WHAT YOU SHOULD DO: In the records below, find the lines that include the string "MKKKKIKRALKEQKFAFRLFFQDNGSSSSSSSGNGFGFTDDDDFIDAYTEDILDQLDVDDDDDFKEFRKVIKKEIKKR" and report how many there are, nothing else.

START SUPPLIED DATA

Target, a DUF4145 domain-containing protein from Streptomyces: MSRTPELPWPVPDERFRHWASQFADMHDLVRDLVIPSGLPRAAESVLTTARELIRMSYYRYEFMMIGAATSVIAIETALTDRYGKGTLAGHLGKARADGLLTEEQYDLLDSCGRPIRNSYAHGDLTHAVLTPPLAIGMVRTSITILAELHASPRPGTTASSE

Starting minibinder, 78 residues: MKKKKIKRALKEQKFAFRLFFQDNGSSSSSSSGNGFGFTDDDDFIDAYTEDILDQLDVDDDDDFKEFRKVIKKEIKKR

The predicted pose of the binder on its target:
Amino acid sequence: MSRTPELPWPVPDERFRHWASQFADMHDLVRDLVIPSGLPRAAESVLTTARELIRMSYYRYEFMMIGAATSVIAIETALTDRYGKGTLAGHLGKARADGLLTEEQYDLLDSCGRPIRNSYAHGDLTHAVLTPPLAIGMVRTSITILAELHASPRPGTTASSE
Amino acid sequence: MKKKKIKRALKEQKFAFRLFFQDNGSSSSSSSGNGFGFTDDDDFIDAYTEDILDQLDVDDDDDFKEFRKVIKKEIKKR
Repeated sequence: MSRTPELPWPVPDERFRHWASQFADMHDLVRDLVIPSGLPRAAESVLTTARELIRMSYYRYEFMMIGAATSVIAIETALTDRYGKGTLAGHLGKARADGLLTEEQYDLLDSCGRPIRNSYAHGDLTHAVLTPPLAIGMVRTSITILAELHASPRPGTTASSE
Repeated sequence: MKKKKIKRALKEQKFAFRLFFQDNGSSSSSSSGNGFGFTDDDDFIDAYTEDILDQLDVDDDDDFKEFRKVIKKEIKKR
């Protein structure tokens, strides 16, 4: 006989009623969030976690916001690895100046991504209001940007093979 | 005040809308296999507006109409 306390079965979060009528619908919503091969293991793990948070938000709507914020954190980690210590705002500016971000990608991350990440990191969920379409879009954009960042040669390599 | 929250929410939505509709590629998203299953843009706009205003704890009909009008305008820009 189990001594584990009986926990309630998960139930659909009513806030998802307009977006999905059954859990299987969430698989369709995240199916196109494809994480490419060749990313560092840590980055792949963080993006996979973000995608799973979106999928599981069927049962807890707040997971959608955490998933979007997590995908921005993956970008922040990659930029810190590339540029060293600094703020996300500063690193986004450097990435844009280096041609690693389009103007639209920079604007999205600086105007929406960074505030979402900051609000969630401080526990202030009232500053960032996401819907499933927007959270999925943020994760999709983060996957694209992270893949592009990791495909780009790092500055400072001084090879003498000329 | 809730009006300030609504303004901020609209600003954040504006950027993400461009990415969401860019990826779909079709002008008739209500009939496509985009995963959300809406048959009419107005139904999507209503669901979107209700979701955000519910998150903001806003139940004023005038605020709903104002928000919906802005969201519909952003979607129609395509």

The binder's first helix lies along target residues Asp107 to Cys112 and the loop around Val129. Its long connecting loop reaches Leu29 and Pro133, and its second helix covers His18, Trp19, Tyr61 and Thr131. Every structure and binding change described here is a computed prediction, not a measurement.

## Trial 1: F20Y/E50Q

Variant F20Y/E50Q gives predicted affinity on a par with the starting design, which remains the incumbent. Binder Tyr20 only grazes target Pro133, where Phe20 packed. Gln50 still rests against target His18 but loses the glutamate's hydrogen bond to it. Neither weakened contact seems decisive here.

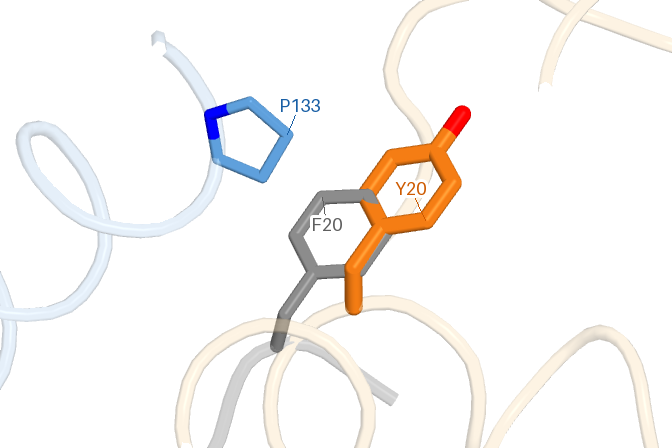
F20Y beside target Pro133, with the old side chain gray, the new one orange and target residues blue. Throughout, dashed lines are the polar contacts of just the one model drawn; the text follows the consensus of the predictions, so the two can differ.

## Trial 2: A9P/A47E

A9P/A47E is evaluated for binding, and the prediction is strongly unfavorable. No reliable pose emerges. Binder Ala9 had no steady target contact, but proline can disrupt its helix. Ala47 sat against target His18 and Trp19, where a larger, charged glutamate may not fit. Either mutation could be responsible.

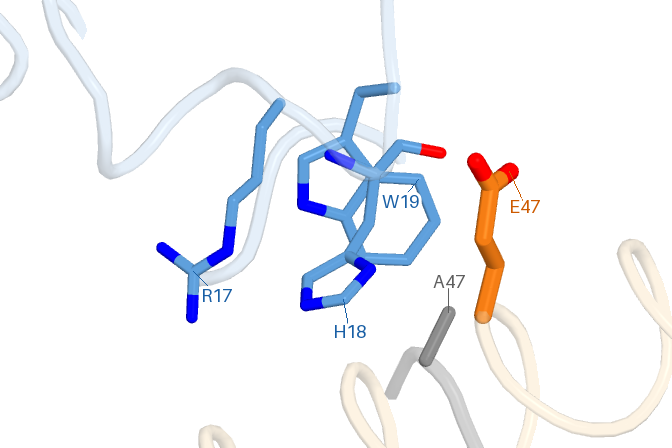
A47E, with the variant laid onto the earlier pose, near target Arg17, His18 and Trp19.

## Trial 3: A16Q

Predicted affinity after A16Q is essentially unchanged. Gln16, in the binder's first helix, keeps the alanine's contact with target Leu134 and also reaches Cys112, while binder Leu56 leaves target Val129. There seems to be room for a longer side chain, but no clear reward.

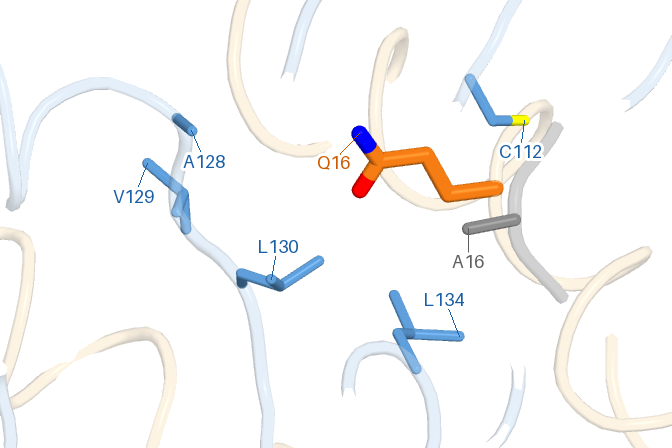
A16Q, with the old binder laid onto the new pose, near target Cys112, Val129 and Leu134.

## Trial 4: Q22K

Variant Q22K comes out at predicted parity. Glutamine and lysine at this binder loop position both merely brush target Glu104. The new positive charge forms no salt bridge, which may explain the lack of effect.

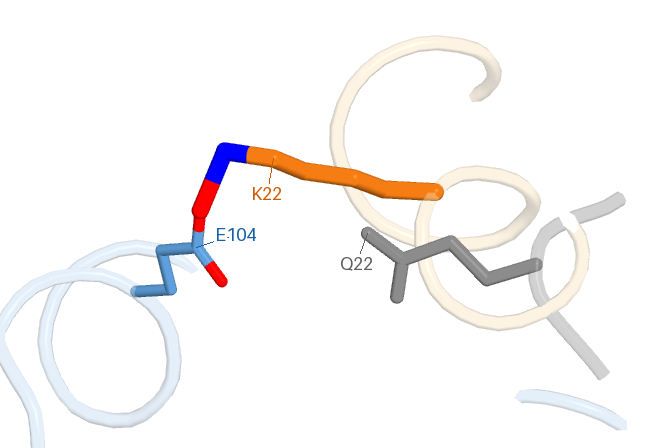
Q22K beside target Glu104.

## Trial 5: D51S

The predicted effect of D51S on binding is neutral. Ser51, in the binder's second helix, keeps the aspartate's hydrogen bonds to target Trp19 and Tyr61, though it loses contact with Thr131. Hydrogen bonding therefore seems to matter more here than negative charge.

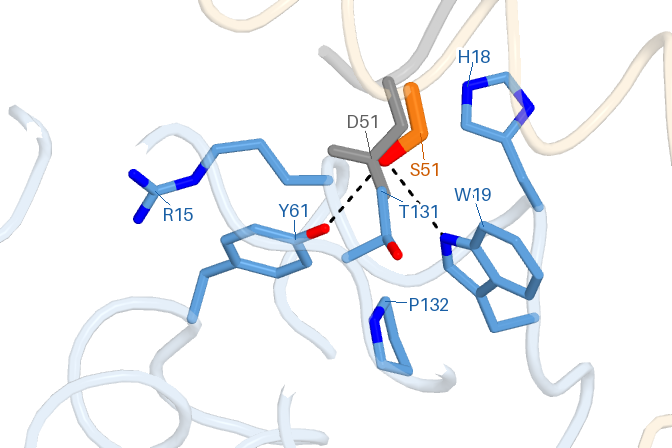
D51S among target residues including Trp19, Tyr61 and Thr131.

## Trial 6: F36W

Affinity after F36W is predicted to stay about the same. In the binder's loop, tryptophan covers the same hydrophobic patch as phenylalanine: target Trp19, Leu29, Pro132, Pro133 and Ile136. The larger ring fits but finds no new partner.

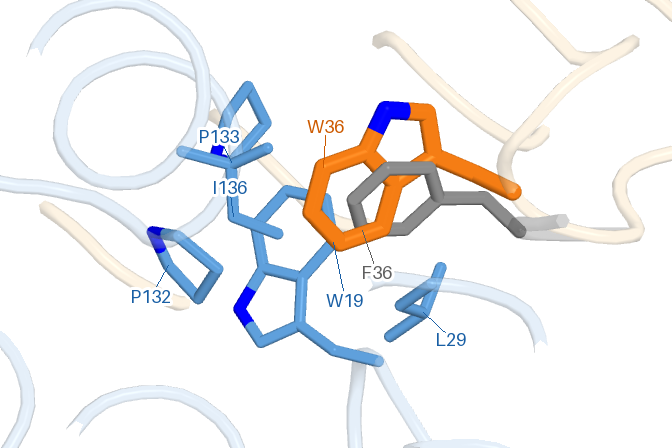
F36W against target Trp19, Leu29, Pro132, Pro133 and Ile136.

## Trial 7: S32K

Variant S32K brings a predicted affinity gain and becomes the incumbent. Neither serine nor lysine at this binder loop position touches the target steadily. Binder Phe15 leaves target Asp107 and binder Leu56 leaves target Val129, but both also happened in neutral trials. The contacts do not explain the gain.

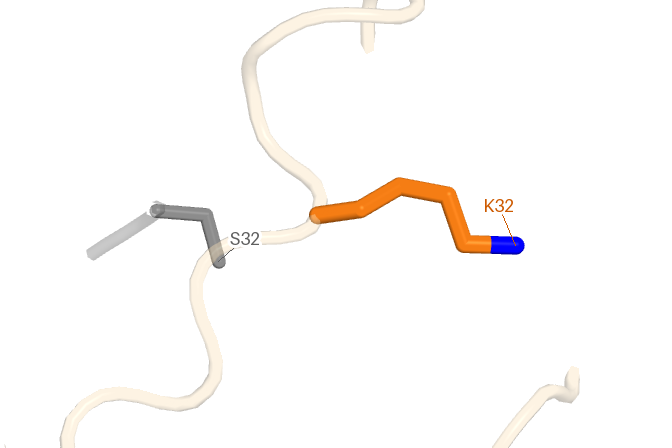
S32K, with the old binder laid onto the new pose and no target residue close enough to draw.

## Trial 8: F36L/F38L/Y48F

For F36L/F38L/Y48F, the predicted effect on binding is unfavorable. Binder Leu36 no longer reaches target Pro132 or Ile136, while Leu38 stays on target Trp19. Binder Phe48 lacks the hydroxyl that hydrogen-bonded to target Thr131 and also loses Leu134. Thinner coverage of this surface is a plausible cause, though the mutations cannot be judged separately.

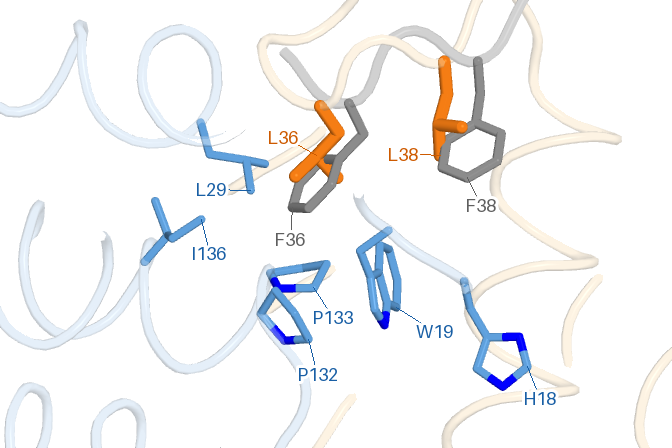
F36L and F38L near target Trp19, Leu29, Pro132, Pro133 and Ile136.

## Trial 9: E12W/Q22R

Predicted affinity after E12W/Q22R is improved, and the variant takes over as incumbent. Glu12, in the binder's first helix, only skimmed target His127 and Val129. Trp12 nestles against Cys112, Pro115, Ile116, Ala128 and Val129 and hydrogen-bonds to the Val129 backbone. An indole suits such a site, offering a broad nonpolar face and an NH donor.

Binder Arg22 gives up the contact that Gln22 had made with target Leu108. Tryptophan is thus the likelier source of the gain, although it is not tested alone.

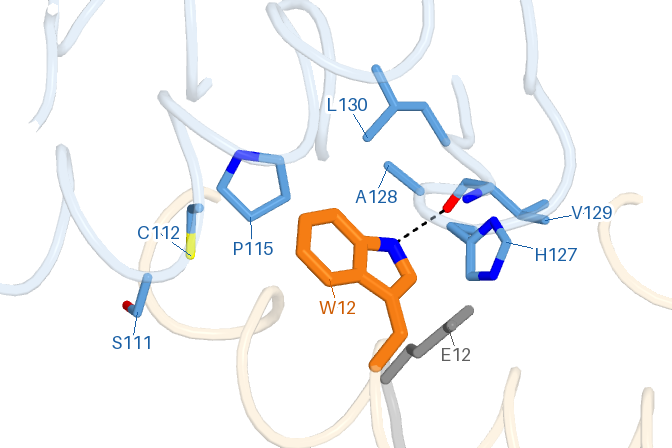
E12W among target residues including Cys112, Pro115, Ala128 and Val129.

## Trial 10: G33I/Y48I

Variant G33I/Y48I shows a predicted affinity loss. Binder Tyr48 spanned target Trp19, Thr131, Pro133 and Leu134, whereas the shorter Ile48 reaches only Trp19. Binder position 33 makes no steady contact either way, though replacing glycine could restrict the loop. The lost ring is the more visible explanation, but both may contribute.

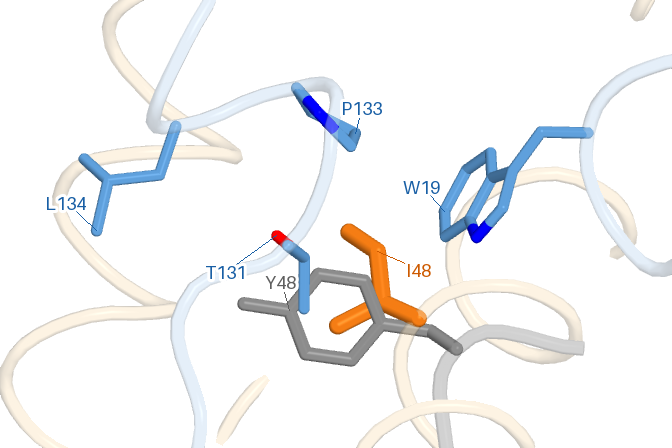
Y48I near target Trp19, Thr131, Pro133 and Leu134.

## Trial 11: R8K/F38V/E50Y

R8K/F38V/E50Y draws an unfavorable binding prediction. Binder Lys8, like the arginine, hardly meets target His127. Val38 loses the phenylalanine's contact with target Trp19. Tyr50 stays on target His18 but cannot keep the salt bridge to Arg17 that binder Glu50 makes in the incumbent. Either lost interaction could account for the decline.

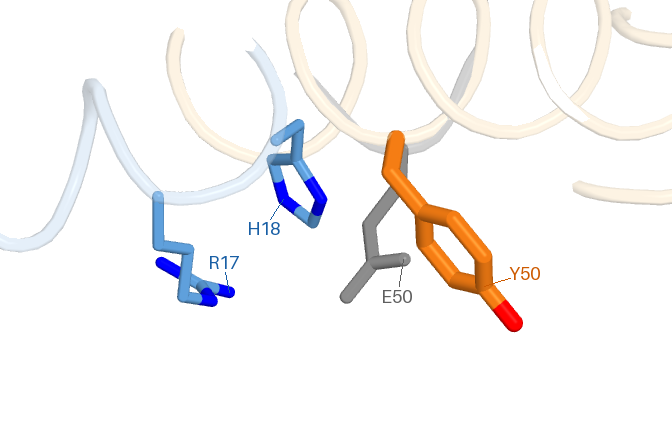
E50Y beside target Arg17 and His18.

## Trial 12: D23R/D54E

END SUPPLIED DATA

RESPONSE TO THE TASK: 3